Au soutien de ses demandes, la SA Parexgroup, après avoir rappelé la législation applicable et la jurisprudence subséquente, considère que la Caisse Primaire d'assurance maladie n'établit pas que la pathologie déclarée par M. [W] [M] correspond à celle visée au tableau 98 des maladies professionnelles, faute de caractériser l'atteinte radiculaire de topographie concordante. Elle en déduit que la pathologie déclarée est une simple hernie discale L4L5 et qu'elle ne pouvait être prise en charge qu'au titre du 4ème alinéa de l'article L 461-1 du code de la sécurité sociale, lequel impose un taux d'incapacité permanente partielle d'au moins 25% et une transmission pour avis au Comité Régional de Reconnaissance des Maladies Professionnelles.

M. [W] [M] présentant un taux d'incapacité permanente partielle de 13% pour une maladie hors tableau, elle en déduit que la Caisse Primaire d'assurance maladie de Vaucluse ne pouvait pas la prendre en charge au titre de la législation relative aux risques professionnels.
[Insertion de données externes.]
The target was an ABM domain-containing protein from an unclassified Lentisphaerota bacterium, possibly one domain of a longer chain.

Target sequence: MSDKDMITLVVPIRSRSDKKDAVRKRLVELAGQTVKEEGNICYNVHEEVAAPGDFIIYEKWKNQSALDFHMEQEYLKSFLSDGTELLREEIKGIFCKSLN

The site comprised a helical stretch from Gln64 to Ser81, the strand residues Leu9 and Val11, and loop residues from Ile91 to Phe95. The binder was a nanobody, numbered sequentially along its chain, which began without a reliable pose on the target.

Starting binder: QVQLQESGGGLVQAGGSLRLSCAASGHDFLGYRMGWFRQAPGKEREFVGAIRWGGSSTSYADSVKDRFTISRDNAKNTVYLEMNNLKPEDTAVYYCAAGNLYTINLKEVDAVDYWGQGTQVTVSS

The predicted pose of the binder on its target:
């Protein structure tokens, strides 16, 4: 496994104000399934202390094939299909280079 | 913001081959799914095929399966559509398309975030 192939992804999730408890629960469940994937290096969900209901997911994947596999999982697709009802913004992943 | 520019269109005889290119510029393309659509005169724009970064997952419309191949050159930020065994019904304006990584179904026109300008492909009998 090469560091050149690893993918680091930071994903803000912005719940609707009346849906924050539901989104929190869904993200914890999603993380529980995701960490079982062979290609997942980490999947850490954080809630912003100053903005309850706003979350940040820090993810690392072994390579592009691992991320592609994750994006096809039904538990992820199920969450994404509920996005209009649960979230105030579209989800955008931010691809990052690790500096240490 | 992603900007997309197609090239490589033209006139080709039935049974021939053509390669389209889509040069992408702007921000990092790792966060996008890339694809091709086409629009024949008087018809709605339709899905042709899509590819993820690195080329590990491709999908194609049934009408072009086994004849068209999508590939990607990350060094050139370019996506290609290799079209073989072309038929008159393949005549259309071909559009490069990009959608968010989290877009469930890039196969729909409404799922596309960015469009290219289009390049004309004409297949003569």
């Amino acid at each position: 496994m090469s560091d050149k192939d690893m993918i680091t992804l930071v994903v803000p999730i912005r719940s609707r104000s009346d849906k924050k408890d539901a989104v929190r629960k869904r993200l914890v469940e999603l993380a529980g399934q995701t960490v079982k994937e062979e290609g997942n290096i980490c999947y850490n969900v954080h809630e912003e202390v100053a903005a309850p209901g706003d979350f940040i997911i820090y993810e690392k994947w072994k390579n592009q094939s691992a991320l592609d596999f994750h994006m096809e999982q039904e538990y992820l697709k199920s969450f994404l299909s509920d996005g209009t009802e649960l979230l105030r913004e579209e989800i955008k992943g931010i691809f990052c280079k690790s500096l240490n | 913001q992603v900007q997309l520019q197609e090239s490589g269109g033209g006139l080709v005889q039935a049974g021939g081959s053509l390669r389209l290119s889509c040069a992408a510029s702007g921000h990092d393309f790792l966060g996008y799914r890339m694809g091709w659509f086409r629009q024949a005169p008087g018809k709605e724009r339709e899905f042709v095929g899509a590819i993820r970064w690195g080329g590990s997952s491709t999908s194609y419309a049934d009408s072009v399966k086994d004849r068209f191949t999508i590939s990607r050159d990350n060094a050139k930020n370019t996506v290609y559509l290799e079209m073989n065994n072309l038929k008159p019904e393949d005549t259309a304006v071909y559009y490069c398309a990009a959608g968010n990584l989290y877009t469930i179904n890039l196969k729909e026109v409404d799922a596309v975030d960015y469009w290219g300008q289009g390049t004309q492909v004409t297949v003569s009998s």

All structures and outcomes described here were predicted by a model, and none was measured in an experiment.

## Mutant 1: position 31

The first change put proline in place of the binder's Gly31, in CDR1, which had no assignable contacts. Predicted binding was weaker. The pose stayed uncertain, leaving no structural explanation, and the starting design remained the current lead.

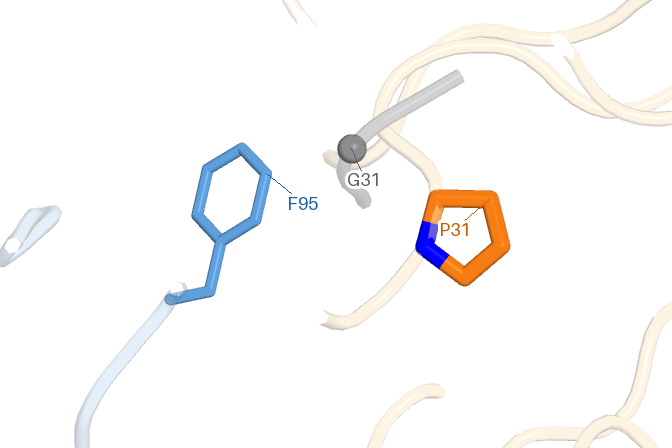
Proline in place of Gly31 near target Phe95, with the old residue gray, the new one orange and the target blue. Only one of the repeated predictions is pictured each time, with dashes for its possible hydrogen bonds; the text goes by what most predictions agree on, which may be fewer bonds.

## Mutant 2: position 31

Subsidiairement, la SA Parexgroup observe que le tableau 98 des maladies professionnelles suppose une "manutention habituelle de charges lourdes", et que M. [W] [M] a été affecté sur des postes de conducteur de ligne, qui consistent principalement dans la supervision à partir d'un écran de contrôle de la chaîne de production, et qui n'implique pas de port de charges sauf à titre accessoire ; et de préparateur ce qui représente un port de charge de manière occasionnelle, en raison du temps journalier occupé à cette fonction, et avec la réserve qu'il était assisté d'aides à la manutention. Elle dit produire en ce sens une étude chiffrée détaillée qui démontre que les charges effectivement portées sont en deça des seuils fixés par la norme W35-109.
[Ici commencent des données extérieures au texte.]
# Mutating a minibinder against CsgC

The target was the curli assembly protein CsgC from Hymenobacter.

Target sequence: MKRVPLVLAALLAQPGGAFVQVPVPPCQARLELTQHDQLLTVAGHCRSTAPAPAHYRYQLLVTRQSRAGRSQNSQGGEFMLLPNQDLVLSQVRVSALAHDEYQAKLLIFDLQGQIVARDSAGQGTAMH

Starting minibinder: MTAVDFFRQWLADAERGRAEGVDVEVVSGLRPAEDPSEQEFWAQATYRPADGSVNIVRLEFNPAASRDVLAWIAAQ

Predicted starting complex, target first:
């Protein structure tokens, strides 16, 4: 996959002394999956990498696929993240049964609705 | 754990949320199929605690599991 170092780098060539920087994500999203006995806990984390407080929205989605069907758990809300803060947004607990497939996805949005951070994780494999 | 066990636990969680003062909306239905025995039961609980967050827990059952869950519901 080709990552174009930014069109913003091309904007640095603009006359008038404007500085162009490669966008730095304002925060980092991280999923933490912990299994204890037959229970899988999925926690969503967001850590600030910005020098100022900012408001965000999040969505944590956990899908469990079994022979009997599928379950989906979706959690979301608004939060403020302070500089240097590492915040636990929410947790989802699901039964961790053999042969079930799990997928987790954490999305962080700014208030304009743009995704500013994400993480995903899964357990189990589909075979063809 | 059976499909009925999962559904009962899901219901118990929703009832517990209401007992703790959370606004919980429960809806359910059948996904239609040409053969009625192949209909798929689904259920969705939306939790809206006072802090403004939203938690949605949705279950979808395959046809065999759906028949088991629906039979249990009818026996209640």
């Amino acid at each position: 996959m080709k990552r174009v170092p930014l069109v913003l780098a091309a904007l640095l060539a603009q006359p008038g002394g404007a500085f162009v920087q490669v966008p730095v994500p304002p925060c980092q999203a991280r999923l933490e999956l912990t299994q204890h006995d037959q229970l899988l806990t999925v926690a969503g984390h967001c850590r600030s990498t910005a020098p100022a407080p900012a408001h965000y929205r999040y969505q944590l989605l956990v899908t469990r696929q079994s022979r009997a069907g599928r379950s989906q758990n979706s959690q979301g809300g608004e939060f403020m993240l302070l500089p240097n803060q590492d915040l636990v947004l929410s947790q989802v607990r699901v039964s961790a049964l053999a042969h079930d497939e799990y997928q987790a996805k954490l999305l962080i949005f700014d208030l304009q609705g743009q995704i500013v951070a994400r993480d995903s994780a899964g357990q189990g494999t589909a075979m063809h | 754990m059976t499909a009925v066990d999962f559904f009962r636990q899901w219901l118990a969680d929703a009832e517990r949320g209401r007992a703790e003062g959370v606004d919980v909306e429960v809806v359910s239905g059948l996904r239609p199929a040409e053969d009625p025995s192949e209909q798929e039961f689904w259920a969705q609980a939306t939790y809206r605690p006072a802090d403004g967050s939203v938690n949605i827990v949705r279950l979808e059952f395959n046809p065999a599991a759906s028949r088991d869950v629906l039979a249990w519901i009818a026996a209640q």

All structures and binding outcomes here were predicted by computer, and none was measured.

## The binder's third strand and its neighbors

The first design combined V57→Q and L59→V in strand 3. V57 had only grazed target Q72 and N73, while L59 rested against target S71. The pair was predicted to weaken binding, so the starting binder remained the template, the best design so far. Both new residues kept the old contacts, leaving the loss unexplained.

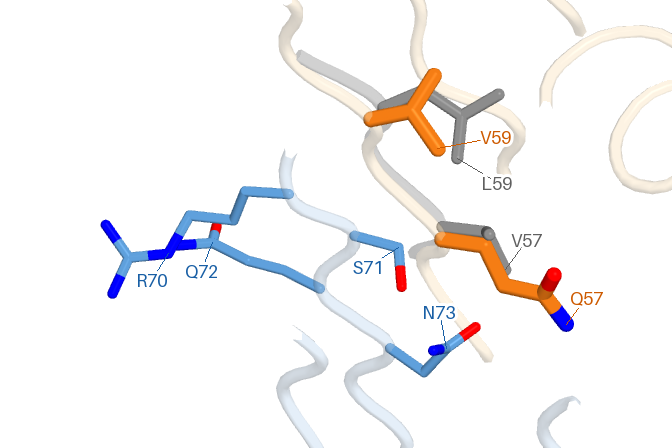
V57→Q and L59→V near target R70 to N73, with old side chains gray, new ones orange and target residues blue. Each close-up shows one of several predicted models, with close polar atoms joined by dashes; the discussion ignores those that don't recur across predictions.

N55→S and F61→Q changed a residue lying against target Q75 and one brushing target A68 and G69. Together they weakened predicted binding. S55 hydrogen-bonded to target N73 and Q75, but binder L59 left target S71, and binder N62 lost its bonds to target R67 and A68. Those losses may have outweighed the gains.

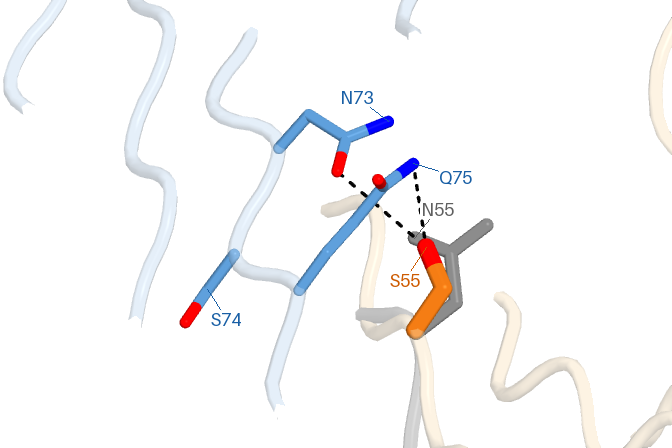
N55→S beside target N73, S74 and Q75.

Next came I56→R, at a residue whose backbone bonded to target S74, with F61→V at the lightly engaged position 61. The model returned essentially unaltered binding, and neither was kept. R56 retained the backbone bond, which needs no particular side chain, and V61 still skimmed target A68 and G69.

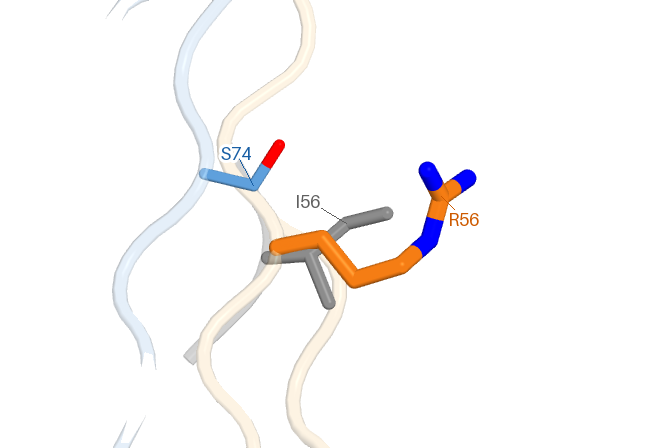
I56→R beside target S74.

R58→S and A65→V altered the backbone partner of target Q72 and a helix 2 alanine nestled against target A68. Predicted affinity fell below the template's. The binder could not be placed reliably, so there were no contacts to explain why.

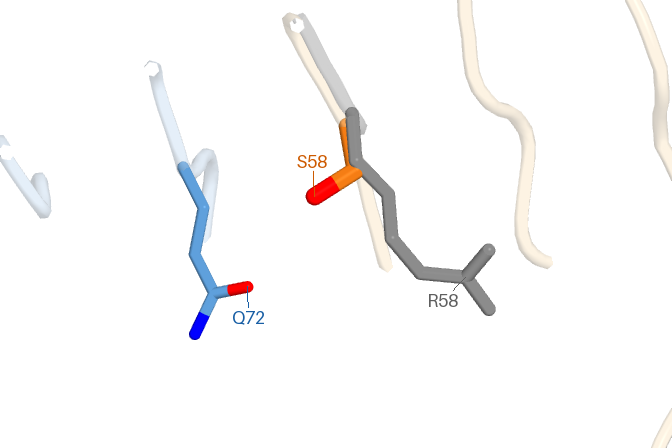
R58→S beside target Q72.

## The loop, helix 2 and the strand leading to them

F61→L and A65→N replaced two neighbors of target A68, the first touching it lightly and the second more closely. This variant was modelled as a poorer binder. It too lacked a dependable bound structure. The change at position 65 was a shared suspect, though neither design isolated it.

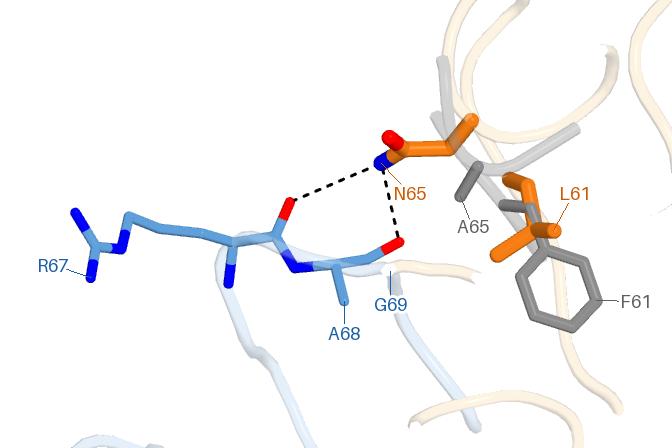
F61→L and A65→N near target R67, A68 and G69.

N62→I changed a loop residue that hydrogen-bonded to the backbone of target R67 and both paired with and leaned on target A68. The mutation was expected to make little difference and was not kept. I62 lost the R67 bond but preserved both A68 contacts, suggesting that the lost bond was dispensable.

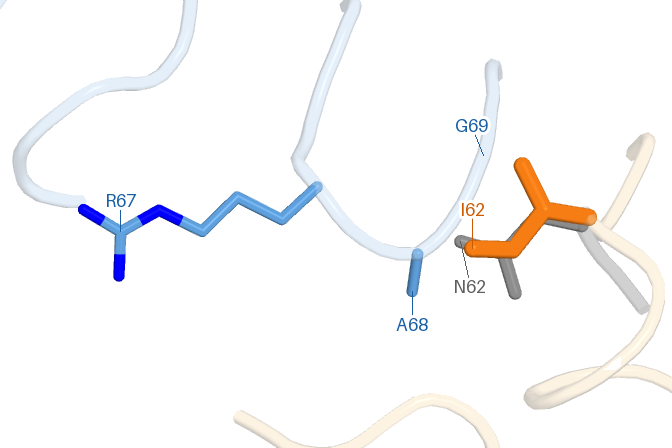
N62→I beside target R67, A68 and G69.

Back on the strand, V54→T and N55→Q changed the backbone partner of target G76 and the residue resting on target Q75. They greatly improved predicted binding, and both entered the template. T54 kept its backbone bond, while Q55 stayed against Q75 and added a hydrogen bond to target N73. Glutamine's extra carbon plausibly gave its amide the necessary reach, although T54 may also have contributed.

La SA Parexgroup considère par ailleurs qu'il n'est pas démontré que le délai de prise en charge de 6 mois a été respecté, ni que M. [W] [M] remplit la condition de durée d'exposition au risque de 5 ans, son cursus en son sein démontrant au contraire une exposition, sous réserve de considérer qu'il était amené à porter des charges lourdes, seulement partielle et discontinue.

Au terme de ses conclusions écrites, déposées et soutenues oralement lors de l'audience, la Caisse Primaire d'assurance maladie de Vaucluse demande à la cour de :
- confirmer le jugement rendu par le tribunal judiciaire d'Avignon le 27 février 2020,
- constater que la maladie déclarée par M. [W] [M] le 11 janvier 2013 respecte les conditions requises par le tableau 98,
- déclarer opposable à la SA Parexgroup la maladie professionnelle ainsi déclarée par M. [W] [M] le 11 janvier 2013,
- débouter la SA Parexgroup de l'intégralité de ses demandes.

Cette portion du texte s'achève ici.